### Provided records
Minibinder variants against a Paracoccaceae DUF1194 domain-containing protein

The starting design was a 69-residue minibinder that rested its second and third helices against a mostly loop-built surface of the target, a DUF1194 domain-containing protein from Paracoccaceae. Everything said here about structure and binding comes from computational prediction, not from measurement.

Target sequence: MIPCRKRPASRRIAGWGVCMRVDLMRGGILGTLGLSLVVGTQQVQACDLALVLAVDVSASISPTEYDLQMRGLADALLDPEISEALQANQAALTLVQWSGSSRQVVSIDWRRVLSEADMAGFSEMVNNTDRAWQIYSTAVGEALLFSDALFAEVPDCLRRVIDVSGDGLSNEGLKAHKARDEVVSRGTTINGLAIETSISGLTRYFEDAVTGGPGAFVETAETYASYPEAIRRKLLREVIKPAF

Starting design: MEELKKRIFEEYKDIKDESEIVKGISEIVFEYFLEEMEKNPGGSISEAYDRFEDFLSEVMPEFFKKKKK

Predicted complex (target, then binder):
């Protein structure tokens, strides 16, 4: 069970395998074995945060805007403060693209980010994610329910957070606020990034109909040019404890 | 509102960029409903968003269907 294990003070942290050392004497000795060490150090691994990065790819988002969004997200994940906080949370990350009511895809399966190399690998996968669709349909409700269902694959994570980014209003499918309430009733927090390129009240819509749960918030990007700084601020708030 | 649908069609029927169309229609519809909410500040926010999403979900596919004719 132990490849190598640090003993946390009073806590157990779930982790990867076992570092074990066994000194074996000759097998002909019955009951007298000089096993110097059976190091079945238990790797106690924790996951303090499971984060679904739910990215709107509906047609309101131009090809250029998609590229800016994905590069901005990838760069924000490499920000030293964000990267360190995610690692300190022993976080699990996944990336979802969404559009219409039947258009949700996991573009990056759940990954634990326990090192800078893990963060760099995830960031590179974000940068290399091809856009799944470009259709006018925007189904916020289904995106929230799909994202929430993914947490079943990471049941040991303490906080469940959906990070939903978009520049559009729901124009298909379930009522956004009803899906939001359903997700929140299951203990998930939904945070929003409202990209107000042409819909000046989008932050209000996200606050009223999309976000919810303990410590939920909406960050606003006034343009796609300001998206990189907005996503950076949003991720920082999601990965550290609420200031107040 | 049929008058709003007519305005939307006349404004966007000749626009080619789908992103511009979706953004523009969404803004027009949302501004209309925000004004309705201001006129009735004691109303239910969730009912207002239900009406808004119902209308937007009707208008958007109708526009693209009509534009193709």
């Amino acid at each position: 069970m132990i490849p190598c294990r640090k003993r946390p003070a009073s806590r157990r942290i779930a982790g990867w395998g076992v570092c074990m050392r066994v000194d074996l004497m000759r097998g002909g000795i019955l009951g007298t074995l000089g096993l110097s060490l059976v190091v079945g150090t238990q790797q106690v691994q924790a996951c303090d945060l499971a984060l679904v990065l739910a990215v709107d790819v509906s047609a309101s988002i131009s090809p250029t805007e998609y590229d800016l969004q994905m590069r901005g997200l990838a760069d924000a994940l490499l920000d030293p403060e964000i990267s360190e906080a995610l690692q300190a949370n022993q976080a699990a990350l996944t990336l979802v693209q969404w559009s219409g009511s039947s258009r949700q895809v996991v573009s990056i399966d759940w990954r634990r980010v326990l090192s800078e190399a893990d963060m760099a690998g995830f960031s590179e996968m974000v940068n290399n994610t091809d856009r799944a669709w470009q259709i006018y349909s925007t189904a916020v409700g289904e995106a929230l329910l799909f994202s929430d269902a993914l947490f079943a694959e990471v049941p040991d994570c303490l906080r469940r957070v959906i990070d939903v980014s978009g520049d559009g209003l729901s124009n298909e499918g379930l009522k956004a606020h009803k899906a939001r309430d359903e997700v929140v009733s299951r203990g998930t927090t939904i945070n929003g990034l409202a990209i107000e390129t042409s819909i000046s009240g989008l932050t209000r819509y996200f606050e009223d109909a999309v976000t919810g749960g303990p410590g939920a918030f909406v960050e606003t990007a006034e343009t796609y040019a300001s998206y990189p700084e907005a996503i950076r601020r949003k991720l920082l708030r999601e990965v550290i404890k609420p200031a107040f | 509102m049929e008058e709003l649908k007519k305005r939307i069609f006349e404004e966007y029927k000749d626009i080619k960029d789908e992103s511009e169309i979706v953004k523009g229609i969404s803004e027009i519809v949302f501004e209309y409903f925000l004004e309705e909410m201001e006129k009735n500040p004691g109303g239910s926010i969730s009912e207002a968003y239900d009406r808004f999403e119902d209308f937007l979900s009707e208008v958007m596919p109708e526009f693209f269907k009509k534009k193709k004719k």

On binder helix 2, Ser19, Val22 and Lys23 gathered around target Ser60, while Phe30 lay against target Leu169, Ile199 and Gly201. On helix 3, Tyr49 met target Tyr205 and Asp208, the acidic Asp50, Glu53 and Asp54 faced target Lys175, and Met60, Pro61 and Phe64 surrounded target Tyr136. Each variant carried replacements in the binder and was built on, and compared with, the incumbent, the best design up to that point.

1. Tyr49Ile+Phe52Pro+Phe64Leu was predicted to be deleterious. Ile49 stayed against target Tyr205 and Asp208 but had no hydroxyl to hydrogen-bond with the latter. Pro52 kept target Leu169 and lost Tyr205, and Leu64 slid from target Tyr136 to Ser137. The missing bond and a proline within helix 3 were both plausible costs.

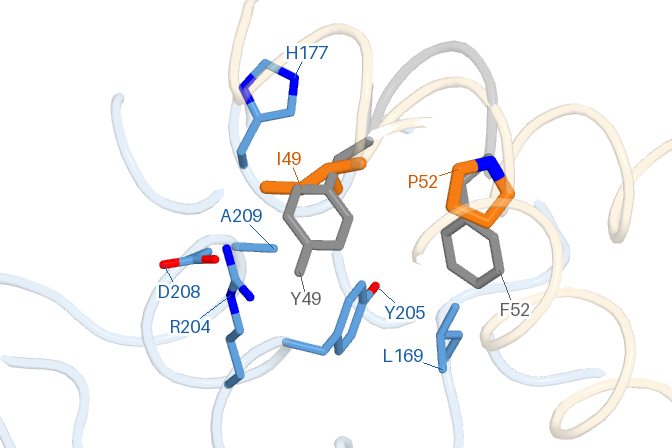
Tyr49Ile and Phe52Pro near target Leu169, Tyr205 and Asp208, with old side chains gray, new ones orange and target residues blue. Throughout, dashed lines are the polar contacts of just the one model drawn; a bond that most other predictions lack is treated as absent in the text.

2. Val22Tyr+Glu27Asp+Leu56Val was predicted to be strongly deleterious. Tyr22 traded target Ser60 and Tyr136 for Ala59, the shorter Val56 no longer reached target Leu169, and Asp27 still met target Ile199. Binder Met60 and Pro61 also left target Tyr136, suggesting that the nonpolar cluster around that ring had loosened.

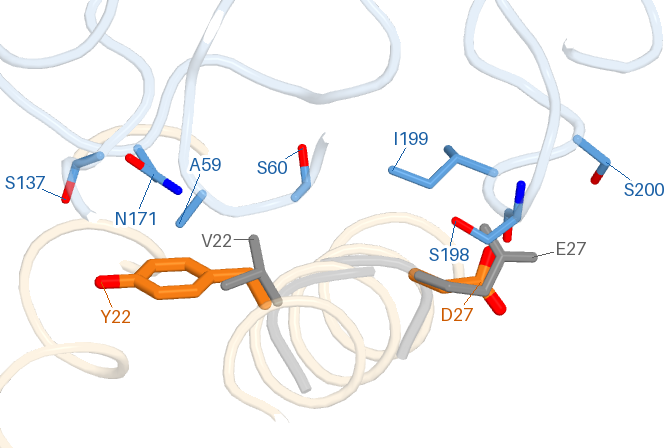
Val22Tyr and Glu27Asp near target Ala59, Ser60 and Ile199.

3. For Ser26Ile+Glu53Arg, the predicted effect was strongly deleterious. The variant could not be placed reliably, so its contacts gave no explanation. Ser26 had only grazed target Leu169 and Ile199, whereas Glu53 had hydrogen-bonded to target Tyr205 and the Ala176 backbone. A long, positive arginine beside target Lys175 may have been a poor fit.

==

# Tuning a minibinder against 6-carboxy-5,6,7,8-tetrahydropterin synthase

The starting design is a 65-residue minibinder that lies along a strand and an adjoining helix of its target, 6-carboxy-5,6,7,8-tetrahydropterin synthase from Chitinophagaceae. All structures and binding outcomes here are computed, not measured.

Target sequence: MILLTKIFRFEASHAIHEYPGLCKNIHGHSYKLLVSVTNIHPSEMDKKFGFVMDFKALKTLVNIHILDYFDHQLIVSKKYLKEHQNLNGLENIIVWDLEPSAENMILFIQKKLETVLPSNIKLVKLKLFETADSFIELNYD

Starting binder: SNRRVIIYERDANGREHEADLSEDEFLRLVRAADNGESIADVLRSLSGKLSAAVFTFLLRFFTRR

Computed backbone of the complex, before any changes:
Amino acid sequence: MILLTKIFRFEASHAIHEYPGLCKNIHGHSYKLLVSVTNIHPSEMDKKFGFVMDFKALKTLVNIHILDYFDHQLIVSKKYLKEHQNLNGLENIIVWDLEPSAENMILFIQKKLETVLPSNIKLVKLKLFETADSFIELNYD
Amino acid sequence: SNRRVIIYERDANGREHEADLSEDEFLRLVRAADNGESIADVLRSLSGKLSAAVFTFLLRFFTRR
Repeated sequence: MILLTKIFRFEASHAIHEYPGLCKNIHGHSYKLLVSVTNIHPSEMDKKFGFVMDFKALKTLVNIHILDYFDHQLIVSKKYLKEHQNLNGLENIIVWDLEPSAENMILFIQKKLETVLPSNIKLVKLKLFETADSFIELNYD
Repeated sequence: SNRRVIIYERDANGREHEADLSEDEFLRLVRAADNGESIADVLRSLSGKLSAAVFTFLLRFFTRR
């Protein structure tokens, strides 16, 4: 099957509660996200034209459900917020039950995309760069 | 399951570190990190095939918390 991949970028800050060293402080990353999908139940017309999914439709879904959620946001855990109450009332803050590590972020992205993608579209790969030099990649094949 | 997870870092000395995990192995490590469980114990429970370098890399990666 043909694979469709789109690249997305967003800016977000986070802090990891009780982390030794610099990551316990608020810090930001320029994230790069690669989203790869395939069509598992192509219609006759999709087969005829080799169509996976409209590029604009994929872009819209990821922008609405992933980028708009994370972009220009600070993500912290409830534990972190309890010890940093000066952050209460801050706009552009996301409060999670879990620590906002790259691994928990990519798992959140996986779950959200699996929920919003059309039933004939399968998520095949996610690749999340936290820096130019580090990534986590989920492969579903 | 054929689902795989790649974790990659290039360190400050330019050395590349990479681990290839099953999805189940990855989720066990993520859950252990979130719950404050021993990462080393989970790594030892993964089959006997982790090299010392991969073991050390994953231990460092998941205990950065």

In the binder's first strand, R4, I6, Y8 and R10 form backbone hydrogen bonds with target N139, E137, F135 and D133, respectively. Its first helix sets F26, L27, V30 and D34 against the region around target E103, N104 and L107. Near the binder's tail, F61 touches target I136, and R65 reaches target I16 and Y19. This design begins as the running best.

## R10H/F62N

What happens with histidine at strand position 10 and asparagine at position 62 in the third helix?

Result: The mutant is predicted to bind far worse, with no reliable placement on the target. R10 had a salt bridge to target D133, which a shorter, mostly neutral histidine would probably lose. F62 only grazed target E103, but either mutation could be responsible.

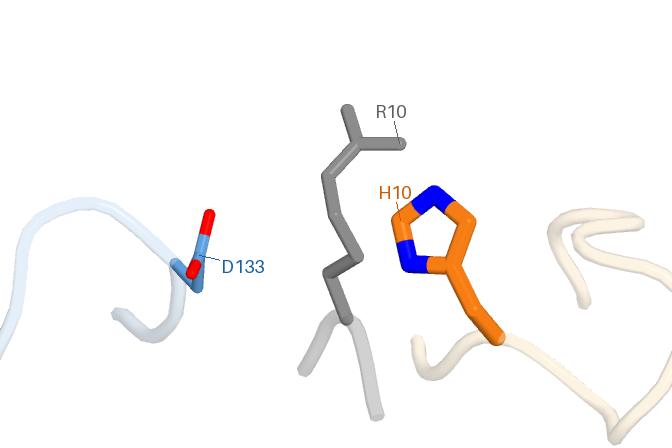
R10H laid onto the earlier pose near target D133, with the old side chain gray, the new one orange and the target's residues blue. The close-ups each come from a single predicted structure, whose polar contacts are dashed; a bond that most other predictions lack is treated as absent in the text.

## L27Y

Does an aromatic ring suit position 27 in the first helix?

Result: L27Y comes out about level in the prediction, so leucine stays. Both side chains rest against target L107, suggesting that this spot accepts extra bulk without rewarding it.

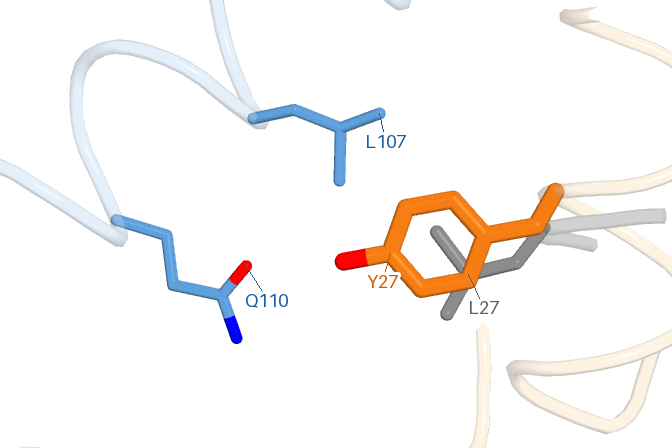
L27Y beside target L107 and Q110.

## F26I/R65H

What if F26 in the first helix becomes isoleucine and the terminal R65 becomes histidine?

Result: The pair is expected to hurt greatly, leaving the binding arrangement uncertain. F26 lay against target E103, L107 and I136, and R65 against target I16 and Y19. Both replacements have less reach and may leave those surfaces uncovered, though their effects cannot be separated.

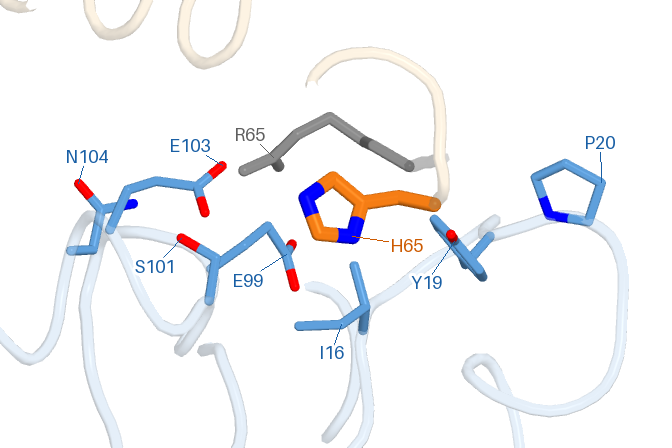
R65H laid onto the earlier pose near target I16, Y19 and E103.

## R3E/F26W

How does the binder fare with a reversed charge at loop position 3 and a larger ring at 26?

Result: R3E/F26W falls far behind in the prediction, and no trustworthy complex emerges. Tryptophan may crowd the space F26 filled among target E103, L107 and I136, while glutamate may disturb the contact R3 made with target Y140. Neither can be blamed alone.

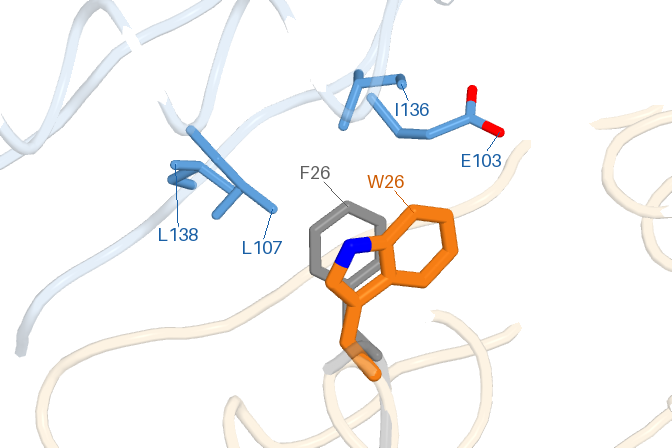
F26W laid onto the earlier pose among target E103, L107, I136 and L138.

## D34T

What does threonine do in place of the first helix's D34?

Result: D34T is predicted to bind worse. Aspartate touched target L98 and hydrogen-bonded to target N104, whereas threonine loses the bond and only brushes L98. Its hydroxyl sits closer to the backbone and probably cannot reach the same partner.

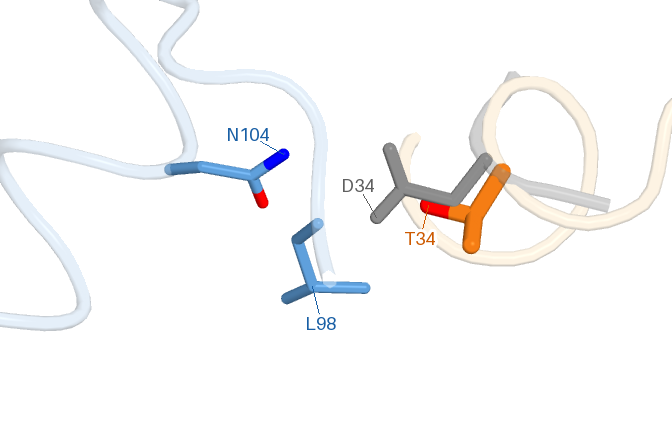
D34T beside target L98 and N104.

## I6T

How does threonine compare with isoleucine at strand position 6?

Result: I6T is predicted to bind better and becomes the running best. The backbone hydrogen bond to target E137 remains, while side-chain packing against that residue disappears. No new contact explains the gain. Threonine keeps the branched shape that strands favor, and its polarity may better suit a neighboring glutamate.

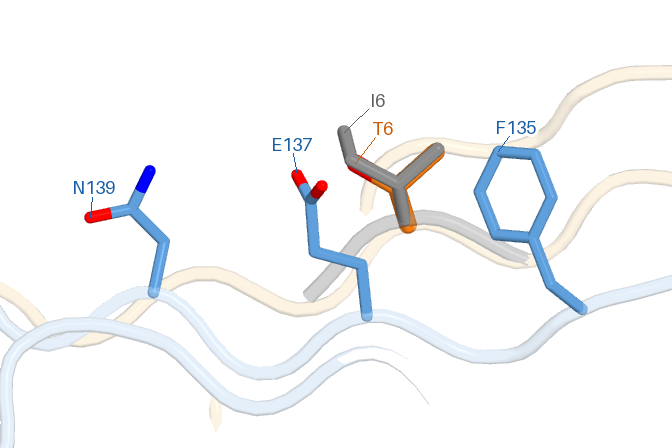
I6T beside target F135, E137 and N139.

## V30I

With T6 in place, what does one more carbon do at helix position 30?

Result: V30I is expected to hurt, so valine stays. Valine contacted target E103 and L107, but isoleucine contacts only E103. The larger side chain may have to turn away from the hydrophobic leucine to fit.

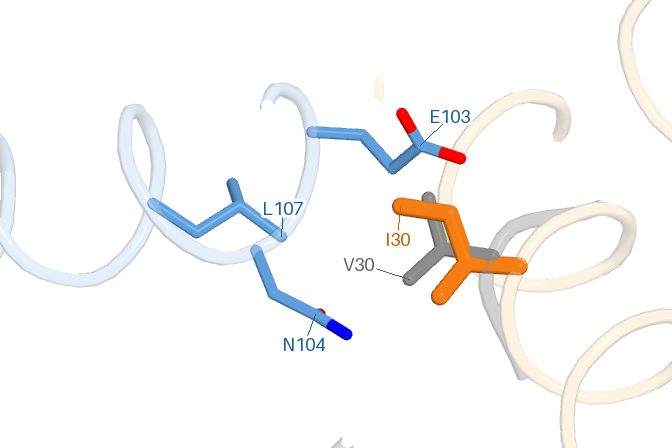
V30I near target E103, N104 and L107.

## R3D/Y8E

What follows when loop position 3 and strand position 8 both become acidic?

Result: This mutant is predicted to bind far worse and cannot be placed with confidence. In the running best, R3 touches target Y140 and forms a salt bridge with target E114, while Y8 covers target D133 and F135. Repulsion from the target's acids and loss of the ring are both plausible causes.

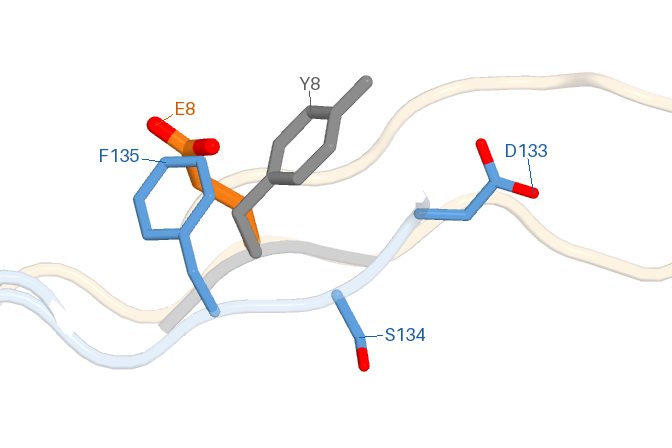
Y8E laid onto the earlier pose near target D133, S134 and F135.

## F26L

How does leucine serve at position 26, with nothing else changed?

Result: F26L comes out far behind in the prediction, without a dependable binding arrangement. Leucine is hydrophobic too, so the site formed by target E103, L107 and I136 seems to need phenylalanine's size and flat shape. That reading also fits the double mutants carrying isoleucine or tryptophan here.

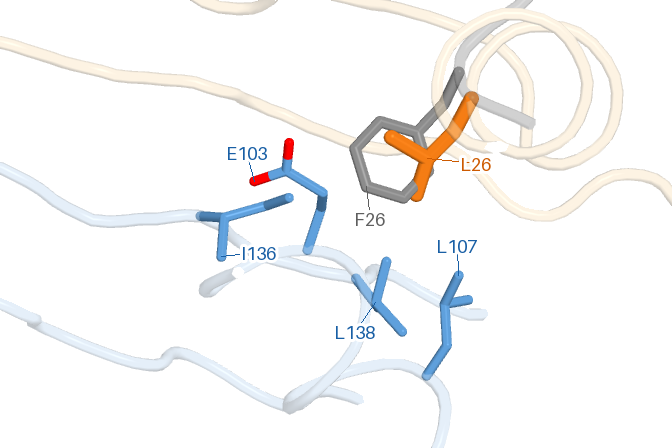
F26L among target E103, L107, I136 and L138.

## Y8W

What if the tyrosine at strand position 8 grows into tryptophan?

### Activity
For the material above, give again only the lines starting at the line that contains "How does the" and ending at the line that contains "Result: V30I is". Pictures do not belong in the copy.

### Your response
How does the binder fare with a reversed charge at loop position 3 and a larger ring at 26?

Result: R3E/F26W falls far behind in the prediction, and no trustworthy complex emerges. Tryptophan may crowd the space F26 filled among target E103, L107 and I136, while glutamate may disturb the contact R3 made with target Y140. Neither can be blamed alone.

F26W laid onto the earlier pose among target E103, L107, I136 and L138.

## D34T

What does threonine do in place of the first helix's D34?

Result: D34T is predicted to bind worse. Aspartate touched target L98 and hydrogen-bonded to target N104, whereas threonine loses the bond and only brushes L98. Its hydroxyl sits closer to the backbone and probably cannot reach the same partner.

D34T beside target L98 and N104.

## I6T

How does threonine compare with isoleucine at strand position 6?

Result: I6T is predicted to bind better and becomes the running best. The backbone hydrogen bond to target E137 remains, while side-chain packing against that residue disappears. No new contact explains the gain. Threonine keeps the branched shape that strands favor, and its polarity may better suit a neighboring glutamate.

I6T beside target F135, E137 and N139.

## V30I

With T6 in place, what does one more carbon do at helix position 30?

Result: V30I is expected to hurt, so valine stays. Valine contacted target E103 and L107, but isoleucine contacts only E103. The larger side chain may have to turn away from the hydrophobic leucine to fit.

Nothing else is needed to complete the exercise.